Princely fortunes were made, and, if tribes, whole nations, were swept off the face of the earth; they were but so many heathen less to cumber the ground and drag the march of conquest. To understand how valueless human life was then, look down the steep sides of the old mines reopened. Rows of cedar pegs serve, you see, as ladders along the black walls, from the bottom to the entrance. Imagine a man climbing up, weighted with a sack containing a hundred pounds of ore, fastened to his back by a broad band of raw-hide across his forehead. The slightest error in the placement of hand or foot must miss the hold, and the burden-bearer be dashed to pieces; but it could have been no loss, else better means would have been provided. There must have been hundreds at hand to take his place.

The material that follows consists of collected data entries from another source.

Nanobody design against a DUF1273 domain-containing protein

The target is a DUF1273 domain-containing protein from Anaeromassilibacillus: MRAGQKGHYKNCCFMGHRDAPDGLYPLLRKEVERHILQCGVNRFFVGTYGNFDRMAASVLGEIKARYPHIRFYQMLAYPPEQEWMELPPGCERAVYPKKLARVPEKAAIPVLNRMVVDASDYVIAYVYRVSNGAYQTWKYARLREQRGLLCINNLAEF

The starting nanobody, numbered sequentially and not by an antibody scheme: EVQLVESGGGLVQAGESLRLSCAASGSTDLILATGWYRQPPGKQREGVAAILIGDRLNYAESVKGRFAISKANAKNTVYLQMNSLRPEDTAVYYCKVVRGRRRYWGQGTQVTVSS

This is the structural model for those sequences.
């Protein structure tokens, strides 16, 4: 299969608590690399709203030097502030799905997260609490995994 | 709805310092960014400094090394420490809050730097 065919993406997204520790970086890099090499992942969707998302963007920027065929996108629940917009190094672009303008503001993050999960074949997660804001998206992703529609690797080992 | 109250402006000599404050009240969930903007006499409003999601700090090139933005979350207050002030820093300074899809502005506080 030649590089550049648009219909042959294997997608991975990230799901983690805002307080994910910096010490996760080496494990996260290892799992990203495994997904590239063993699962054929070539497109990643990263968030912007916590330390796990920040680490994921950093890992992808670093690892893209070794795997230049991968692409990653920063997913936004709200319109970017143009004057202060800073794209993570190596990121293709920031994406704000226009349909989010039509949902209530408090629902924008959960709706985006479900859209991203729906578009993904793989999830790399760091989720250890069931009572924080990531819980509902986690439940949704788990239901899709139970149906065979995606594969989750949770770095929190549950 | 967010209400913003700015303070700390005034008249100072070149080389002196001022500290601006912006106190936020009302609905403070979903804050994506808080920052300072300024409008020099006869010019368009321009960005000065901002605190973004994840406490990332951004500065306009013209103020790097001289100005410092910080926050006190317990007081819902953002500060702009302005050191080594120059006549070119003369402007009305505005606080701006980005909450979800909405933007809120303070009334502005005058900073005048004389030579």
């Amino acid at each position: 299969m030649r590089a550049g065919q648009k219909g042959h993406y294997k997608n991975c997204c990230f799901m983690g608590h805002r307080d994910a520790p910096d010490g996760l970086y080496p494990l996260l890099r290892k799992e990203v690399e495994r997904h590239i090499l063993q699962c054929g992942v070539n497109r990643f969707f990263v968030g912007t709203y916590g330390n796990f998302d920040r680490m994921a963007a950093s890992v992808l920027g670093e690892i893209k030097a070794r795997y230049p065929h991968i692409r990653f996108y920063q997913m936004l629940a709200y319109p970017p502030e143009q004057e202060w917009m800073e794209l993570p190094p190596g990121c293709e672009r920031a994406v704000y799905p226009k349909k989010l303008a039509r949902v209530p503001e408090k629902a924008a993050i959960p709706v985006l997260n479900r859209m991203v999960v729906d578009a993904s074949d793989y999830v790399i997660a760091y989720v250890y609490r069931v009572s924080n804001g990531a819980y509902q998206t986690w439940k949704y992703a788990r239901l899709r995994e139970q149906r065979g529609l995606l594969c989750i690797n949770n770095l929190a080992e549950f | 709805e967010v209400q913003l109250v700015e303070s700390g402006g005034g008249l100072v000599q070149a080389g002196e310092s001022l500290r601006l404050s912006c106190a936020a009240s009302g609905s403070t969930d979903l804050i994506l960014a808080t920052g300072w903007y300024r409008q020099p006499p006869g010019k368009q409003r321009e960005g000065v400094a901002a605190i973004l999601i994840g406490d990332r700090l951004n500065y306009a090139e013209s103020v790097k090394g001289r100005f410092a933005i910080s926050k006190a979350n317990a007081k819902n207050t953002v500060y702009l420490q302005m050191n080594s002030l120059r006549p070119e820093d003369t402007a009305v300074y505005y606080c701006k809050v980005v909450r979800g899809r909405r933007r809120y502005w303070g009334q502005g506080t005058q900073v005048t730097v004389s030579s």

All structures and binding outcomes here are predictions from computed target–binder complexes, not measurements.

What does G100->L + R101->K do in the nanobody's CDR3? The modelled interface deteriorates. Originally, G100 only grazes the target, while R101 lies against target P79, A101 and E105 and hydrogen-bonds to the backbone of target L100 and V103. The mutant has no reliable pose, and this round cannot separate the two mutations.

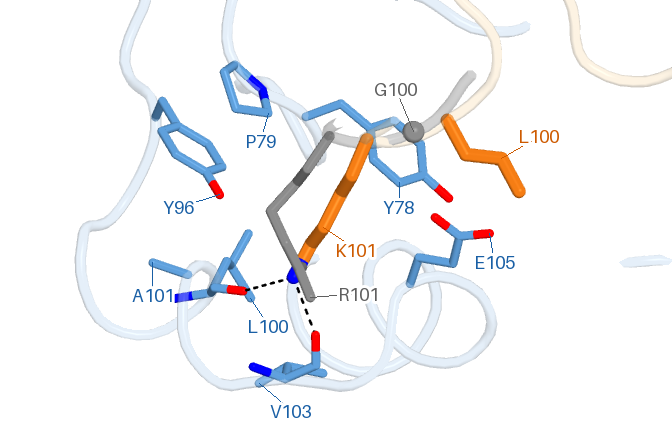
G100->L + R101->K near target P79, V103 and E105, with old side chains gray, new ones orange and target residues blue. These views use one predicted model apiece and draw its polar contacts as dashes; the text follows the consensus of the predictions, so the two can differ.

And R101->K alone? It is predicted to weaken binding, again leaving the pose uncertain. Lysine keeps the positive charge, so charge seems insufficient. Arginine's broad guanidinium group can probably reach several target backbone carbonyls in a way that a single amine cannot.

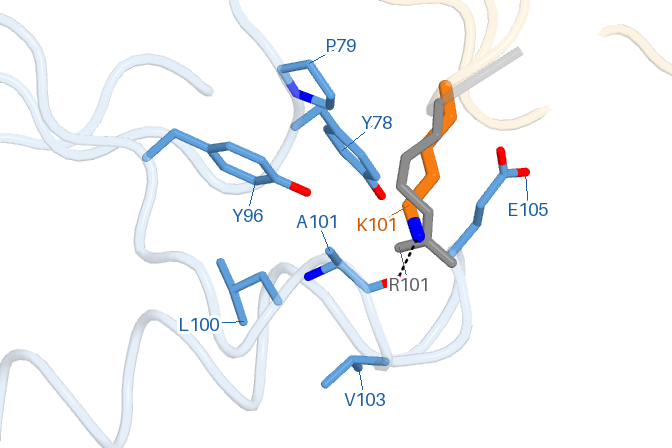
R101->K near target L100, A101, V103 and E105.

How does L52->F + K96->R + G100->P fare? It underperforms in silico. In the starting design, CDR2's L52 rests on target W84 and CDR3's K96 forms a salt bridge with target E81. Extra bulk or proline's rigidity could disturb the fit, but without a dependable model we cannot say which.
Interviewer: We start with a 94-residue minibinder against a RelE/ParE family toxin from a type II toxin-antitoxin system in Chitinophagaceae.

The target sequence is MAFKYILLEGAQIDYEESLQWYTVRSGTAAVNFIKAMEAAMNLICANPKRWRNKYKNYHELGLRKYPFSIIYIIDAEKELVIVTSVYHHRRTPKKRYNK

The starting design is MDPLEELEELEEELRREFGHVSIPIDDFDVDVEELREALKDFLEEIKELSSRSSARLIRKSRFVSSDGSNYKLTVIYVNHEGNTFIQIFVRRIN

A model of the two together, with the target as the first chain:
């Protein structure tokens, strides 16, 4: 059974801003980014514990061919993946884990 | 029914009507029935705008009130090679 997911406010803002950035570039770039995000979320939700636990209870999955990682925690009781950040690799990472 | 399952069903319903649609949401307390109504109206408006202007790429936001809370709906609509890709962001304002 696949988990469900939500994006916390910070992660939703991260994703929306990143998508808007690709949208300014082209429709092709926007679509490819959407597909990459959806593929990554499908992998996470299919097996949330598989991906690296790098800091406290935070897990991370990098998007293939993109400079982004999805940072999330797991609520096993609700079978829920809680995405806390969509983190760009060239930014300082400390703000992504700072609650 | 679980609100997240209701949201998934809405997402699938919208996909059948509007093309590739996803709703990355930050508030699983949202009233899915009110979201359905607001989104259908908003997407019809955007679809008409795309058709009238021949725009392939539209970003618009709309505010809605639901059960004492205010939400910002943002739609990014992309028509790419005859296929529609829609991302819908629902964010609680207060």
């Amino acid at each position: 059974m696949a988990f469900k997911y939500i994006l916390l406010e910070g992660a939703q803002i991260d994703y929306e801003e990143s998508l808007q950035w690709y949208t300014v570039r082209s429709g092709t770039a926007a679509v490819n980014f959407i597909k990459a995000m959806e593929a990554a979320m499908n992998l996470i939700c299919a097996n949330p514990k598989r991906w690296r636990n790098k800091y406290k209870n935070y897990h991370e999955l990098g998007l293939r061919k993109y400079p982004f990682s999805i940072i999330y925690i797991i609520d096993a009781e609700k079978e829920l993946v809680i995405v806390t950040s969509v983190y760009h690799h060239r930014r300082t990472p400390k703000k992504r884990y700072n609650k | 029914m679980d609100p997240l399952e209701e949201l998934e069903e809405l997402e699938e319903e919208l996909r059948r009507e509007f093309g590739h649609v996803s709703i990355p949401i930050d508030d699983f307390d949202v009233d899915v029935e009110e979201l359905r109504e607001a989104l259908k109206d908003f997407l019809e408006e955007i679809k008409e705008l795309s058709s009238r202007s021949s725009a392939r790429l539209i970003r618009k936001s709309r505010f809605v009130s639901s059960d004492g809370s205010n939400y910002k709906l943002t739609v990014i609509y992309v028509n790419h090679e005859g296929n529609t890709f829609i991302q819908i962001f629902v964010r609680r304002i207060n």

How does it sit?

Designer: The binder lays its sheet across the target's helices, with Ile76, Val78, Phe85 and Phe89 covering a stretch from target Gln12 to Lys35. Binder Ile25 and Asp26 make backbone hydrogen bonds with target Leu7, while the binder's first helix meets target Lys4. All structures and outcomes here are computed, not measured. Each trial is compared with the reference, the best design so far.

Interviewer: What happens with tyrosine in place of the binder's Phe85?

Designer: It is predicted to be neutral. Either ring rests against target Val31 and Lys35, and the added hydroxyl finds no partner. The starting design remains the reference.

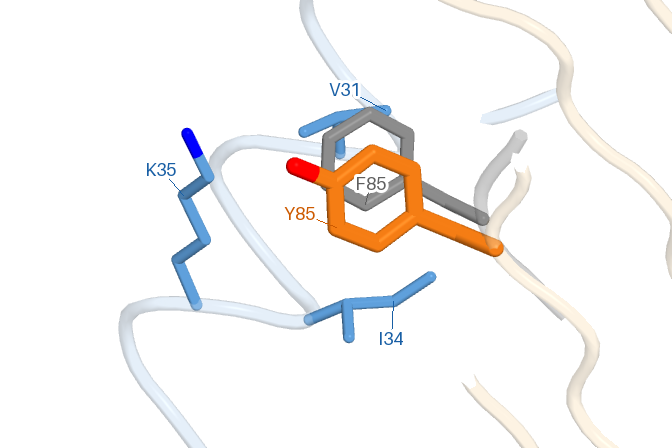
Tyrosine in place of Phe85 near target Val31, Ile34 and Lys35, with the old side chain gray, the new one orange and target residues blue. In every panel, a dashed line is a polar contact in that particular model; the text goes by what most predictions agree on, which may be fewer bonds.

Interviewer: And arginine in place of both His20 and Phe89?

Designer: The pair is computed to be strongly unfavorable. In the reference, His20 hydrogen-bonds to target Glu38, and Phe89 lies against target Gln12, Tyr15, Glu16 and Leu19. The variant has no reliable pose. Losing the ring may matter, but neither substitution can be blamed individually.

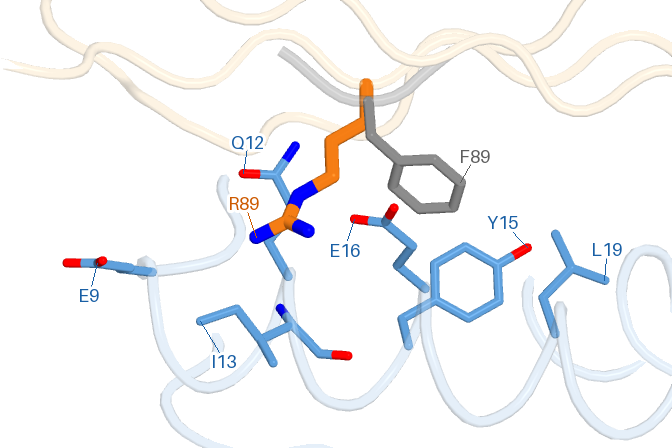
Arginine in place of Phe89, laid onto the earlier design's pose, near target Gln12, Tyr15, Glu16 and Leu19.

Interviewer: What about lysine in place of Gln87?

When did Spain stretch forth her hand, except to scatter curses? It is part of my faith, derived from the study of history--in fact, it is the great lesson of history--that nations are punishable, like individuals, and that for every national sin there is, soon or late, a national expiation. Does not Spain place the doctrine beyond question? No European power has had such opportunities for noble achievement; yet what good has come through her? What grand idea or benign principle, what wholesome impression upon mankind? She was the Tarshish of Solomon; her mines were the subject of quarrel between the Roman and Carthagenian; in the day of Christ she still supplied the world with the royal metals. Such were her resources in the beginning. Afterwards, when commerce reached out through the Pillars of Hercules and drew the West in under its influences, a people of masterful genius sitting where Europe bends down so close to Africa, would have stretched a gate from shore to shore and by it ruled the earth.

Yet later she received the gift of the New World. Where is the trophy marking her beneficent use of the gift? She had already ruined the civilization which had its sea in the pillared shades of the Alhambra. In her keeping were placed the remains of the Aztec and the relics of the Incas, only to be destroyed. Drunk with the blood of nations, she who ruthlessly subjected everything to the battle-ax, the rack, and the torch is now dying of slow decay.

Could the breath blow from the four winds and breathe upon the Indians, reckoned by millions, who perished under Spanish rule; if their dust could but come together, and all those slain live again and testify, alas! for Castelar, wisest of visionaries, awaiting the Republic of Europe to bring about the resurrection of his country.